Docile à cette invitation, le clerc laissa là sa haute escabelle, polie comme un miroir par un long commerce avec sa culotte, et se présenta dans le cabinet de M. Nickleby. C’était un homme grand, entre deux âges, avec des yeux à fleur de tête, dont l’un paraissait immobile, le nez rubicond, la face cadavéreuse, un accoutrement mal assorti de vêtements qui montraient la corde, beaucoup trop petits pour sa taille, et où l’on avait ménagé les boutons avec une telle économie, qu’il lui fallait bien de l’habileté pour réussir à les faire tenir sur lui.

« N’est-il pas midi et demi, Noggs ? dit M. Nickleby d’une voix aigre et rude.

— Il n’est encore que vingt-cinq minutes au… (Noggs allait dire : au cabaret ; mais il se ravisa prudemment).

— À Saint-Paul, continua-t-il.

— Ma montre s’est donc arrêtée ? dit M. Nickleby ; je ne sais comment cela se fait.

— Pas montée, dit Noggs.

— Si, dit M. Nickleby.

— Alors démontée, reprit Noggs.

— J’espère que non, répliqua M. Nickleby.

— Il faut bien, dit Noggs.

— C’est bon, dit M. Nickleby, remettant dans sa poche la montre à répétition ; peut-être bien. »

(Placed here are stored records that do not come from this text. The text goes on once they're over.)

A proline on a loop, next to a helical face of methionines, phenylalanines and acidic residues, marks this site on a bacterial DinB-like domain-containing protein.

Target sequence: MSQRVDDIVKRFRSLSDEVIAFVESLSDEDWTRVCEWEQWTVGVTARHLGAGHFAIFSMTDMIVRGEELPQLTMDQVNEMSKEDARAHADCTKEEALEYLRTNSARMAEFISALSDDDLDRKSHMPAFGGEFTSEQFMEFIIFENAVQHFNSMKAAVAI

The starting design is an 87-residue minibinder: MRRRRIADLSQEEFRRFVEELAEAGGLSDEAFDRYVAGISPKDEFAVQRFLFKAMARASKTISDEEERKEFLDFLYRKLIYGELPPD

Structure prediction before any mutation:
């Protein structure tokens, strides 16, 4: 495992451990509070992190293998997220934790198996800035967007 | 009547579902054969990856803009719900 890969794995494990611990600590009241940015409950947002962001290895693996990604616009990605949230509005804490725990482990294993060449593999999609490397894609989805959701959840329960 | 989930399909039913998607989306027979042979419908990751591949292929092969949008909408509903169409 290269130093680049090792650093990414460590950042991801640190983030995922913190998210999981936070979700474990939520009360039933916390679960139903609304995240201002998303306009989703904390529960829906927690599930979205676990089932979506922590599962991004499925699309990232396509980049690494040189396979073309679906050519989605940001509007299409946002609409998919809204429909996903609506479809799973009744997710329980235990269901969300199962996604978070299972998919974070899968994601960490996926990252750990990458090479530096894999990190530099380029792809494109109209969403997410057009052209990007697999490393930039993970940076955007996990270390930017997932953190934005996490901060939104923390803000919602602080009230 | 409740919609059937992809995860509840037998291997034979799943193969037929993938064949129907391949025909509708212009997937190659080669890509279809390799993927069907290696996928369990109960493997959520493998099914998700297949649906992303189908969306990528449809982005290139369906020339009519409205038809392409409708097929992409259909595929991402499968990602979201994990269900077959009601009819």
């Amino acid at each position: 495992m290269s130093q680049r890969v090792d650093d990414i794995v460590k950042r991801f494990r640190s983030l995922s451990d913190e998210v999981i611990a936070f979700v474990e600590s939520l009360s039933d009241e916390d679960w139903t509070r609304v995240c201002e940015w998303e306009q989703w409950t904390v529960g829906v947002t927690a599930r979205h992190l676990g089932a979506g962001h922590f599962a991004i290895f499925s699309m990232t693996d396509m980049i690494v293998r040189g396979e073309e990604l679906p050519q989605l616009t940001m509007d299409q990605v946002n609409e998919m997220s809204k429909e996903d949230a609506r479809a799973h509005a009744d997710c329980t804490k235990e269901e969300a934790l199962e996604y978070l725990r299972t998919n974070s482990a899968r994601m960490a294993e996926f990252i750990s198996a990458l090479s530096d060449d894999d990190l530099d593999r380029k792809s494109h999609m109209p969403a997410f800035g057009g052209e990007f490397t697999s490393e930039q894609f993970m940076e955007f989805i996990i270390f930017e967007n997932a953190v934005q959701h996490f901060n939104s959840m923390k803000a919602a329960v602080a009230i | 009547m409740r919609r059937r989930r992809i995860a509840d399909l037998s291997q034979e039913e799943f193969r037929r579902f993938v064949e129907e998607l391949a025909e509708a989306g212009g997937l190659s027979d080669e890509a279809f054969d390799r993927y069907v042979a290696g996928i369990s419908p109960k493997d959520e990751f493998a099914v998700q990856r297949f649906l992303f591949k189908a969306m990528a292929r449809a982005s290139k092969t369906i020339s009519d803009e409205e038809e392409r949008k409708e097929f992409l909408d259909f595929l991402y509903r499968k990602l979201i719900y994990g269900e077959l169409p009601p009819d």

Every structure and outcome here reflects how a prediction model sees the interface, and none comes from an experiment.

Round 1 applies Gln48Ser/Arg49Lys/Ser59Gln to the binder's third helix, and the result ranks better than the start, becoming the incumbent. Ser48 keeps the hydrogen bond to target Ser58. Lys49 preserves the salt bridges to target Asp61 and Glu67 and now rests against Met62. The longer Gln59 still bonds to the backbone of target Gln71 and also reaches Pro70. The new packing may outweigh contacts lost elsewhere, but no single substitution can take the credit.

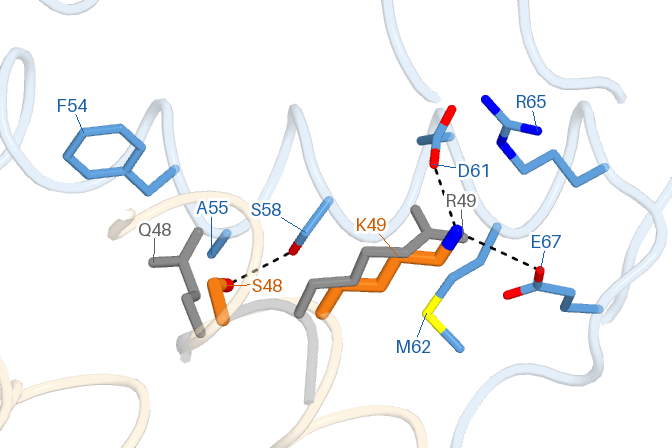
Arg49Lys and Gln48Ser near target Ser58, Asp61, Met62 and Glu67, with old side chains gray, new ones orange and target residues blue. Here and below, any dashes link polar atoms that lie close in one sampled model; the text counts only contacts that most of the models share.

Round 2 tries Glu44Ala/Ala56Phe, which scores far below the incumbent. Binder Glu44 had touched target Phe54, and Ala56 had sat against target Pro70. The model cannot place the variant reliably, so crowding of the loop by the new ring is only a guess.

Noggs poussa un petit grognement à son usage, par lequel il terminait toute discussion avec son maître, pour faire entendre que c’était lui qui triomphait, et (comme il parlait rarement si ce n’est pour répondre) il retomba dans son silence bourru, et se frotta lentement les mains l’une contre l’autre, non sans faire craquer successivement ses doigts dans leurs jointures et les serrer de manière à leur imprimer toute sorte de contorsions. Cette habitude routinière à laquelle il satisfaisait à tout propos, et le regard fixe qu’il avait soin de communiquer à son bon œil pour le mettre d’accord avec le mauvais, de manière à dépister le curieux qui aurait voulu savoir de quel œil il regardait, étaient deux singularités de M. Noggs, qui n’en manquait pas, et frappaient tout d’abord l’observateur qui le voyait pour la première fois.